* [Work order] Among the lines of data below, reproduce only those from the one with "Glutamate in place of Phe47 near" through the one with "## Candidate 2", exactly as they stand, both ends included.

* [Information]
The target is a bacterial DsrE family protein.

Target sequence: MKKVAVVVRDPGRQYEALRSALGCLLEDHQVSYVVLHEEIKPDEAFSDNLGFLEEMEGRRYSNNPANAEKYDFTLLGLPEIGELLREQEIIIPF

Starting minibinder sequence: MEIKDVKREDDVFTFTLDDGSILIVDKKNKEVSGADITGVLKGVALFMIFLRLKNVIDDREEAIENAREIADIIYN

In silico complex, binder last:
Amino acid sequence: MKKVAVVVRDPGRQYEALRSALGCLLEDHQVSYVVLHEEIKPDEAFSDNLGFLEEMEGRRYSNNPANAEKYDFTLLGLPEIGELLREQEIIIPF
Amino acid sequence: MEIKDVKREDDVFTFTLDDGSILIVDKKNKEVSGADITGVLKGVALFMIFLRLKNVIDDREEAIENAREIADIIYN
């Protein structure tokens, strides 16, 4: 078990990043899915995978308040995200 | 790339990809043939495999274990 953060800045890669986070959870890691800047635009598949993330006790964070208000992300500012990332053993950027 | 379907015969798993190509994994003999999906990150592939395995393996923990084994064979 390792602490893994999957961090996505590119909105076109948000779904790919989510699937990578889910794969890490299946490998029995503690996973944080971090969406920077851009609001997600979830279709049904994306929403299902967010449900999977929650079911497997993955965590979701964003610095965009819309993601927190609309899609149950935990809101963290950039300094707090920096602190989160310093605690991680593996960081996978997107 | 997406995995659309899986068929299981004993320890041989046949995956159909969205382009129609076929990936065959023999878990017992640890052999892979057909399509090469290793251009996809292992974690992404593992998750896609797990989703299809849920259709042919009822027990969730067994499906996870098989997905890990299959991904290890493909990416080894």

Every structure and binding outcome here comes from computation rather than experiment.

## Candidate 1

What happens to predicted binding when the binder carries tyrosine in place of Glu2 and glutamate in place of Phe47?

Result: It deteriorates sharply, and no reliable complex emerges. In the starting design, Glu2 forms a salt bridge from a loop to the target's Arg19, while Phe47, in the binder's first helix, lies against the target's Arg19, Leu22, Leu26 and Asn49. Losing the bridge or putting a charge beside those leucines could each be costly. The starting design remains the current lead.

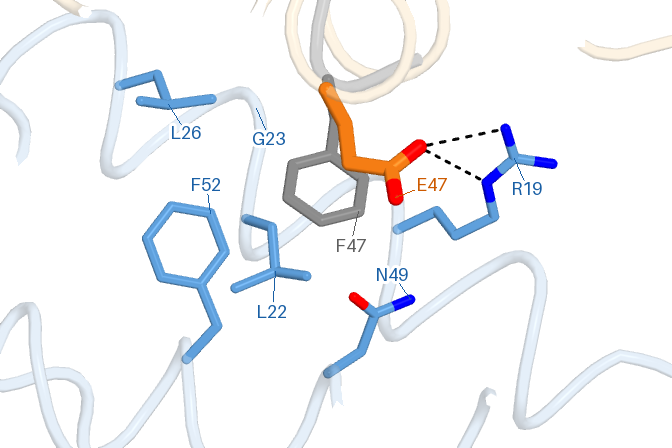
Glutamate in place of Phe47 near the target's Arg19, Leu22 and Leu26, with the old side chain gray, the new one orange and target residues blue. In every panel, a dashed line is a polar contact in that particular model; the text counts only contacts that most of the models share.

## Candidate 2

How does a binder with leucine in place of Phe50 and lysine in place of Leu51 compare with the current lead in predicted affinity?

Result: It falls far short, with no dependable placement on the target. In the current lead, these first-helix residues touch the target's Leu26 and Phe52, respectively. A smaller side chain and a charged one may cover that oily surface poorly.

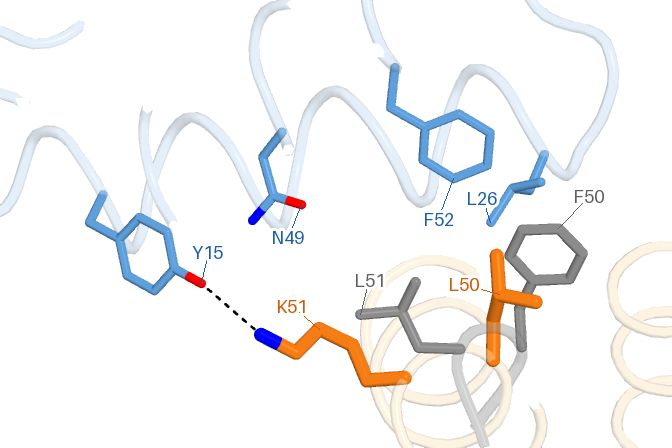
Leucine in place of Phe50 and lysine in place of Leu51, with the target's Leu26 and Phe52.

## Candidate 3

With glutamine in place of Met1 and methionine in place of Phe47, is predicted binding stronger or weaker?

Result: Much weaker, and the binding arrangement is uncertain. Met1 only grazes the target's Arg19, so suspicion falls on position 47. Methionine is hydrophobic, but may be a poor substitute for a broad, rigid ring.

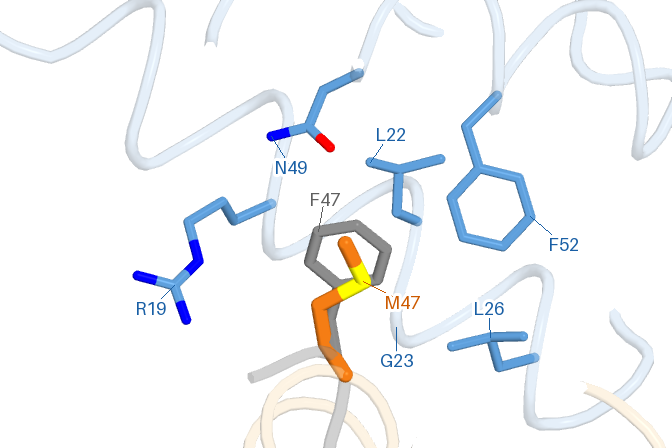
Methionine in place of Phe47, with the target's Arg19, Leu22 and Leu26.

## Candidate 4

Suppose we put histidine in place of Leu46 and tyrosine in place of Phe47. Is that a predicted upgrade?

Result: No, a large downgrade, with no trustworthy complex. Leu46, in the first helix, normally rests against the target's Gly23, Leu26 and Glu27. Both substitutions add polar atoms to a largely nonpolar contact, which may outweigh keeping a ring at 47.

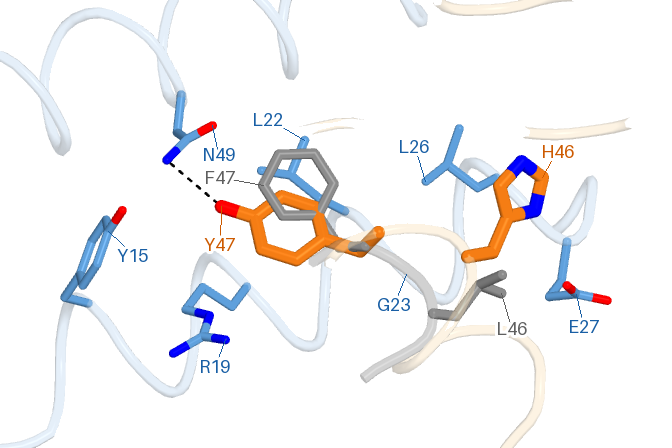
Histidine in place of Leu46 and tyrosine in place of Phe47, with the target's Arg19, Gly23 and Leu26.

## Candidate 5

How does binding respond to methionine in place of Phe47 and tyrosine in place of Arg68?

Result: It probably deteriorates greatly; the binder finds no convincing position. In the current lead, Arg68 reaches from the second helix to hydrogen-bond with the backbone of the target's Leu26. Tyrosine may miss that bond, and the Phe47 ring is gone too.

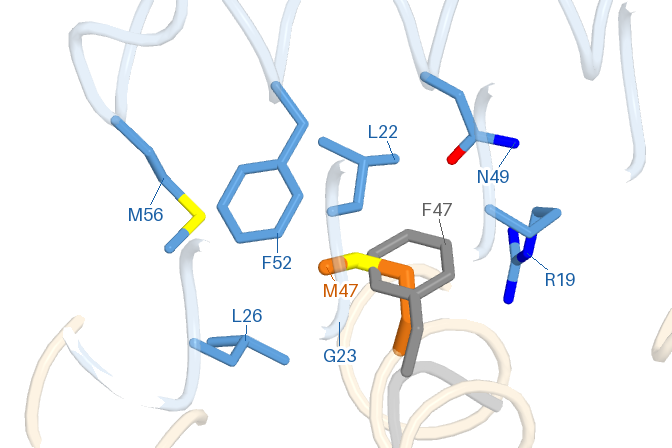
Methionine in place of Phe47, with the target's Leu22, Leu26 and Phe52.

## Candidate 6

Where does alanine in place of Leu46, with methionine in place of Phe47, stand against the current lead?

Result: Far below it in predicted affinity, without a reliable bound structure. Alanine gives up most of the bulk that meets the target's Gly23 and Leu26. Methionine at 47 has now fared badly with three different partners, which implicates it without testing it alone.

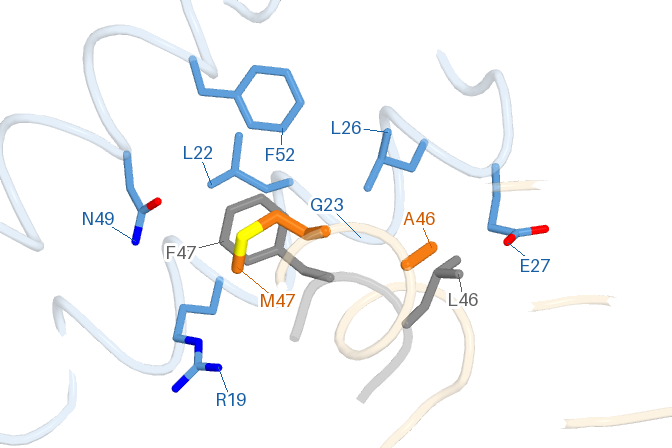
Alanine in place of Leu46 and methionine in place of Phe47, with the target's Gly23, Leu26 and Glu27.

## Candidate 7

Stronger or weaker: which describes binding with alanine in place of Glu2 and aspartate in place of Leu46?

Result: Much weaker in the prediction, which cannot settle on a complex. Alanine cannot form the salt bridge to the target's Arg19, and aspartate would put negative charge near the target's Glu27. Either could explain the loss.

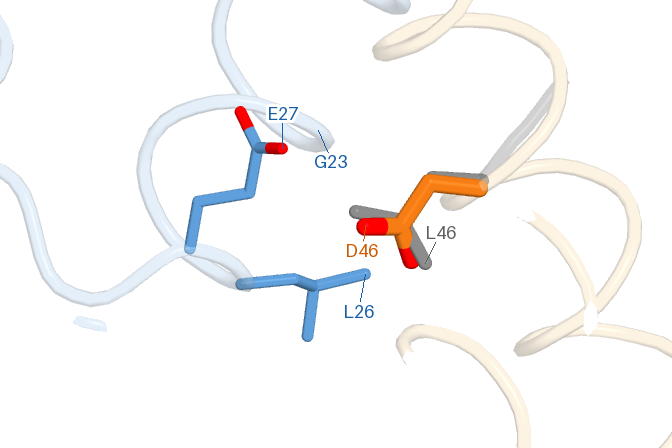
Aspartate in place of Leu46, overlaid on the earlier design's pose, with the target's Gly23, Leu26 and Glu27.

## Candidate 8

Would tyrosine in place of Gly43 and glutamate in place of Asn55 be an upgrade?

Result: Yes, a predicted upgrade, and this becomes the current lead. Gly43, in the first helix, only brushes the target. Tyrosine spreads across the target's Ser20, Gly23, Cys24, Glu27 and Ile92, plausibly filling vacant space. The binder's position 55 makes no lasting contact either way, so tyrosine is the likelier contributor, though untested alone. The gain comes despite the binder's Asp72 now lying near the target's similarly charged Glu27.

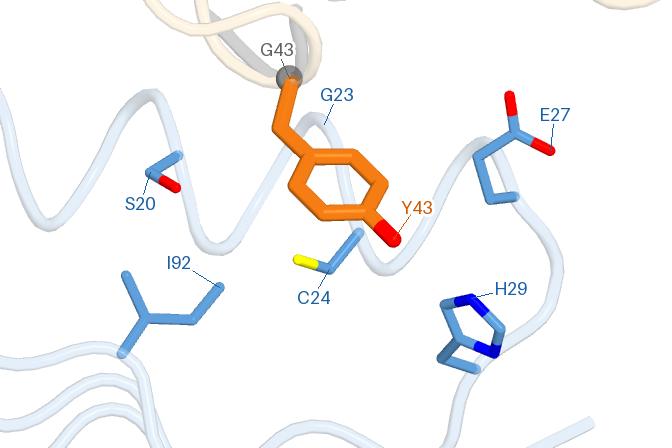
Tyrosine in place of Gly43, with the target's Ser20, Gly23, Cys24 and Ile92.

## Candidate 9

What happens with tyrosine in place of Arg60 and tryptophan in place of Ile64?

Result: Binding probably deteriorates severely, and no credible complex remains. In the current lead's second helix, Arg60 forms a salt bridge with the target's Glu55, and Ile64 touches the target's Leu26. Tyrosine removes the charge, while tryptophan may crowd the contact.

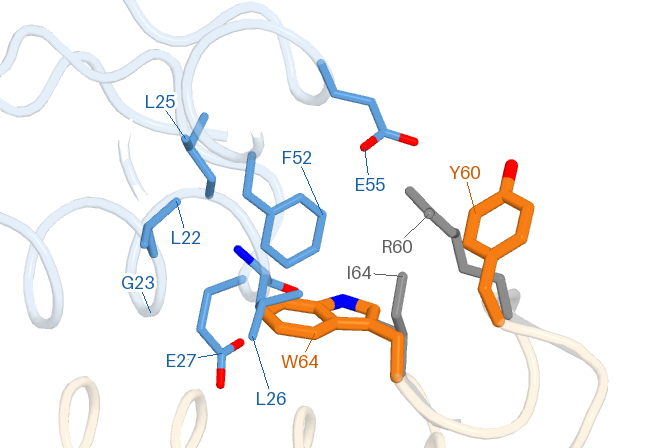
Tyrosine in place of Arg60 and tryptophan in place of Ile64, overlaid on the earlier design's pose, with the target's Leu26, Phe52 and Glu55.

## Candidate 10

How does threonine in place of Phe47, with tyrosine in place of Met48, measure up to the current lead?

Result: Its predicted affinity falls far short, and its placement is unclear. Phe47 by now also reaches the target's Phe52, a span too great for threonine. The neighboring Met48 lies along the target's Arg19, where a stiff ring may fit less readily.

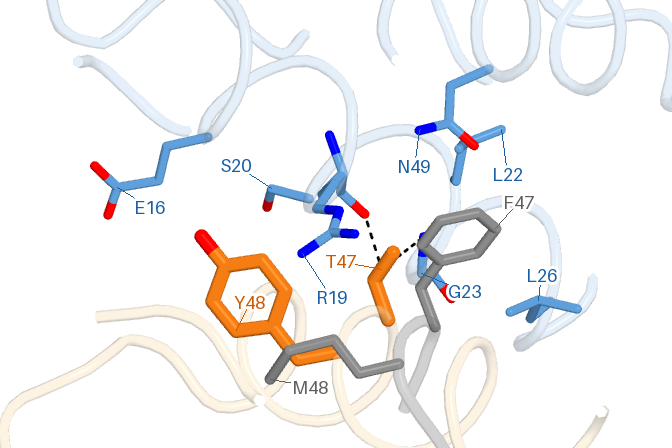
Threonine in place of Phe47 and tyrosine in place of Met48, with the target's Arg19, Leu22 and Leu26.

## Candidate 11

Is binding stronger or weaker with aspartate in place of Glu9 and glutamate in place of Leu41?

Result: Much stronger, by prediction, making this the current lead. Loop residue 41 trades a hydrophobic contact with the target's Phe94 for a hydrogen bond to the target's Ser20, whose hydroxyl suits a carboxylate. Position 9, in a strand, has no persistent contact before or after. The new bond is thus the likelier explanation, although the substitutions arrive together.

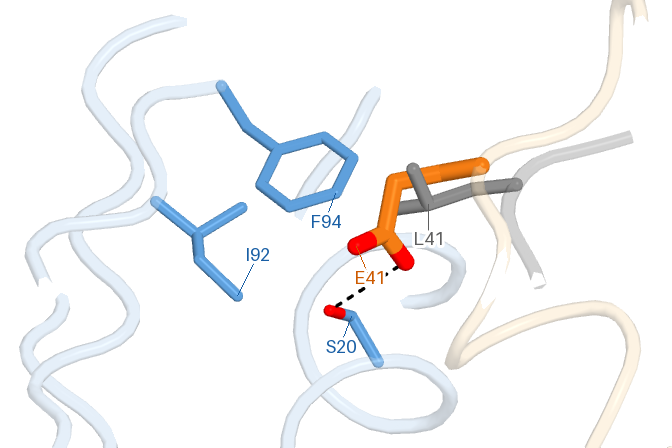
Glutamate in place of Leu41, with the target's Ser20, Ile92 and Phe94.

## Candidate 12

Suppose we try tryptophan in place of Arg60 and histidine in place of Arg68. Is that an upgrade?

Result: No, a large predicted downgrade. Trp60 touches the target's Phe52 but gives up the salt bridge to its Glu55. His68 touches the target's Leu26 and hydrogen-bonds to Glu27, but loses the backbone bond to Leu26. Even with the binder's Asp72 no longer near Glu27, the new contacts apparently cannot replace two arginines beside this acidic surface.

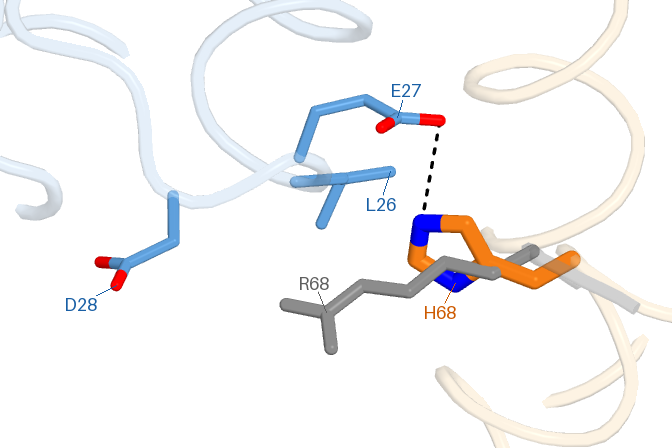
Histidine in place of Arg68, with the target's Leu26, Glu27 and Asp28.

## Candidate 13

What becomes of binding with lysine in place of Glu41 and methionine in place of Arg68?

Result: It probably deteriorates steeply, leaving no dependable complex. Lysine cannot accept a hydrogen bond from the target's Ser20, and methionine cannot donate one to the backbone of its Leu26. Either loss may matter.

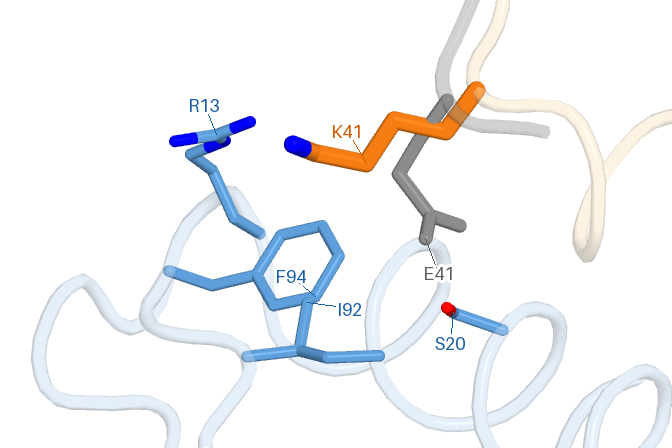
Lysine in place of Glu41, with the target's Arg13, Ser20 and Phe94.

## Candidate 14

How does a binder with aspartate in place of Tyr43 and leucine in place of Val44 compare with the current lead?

* [Task solution]
Glutamate in place of Phe47 near the target's Arg19, Leu22 and Leu26, with the old side chain gray, the new one orange and target residues blue. In every panel, a dashed line is a polar contact in that particular model; the text counts only contacts that most of the models share.

## Candidate 2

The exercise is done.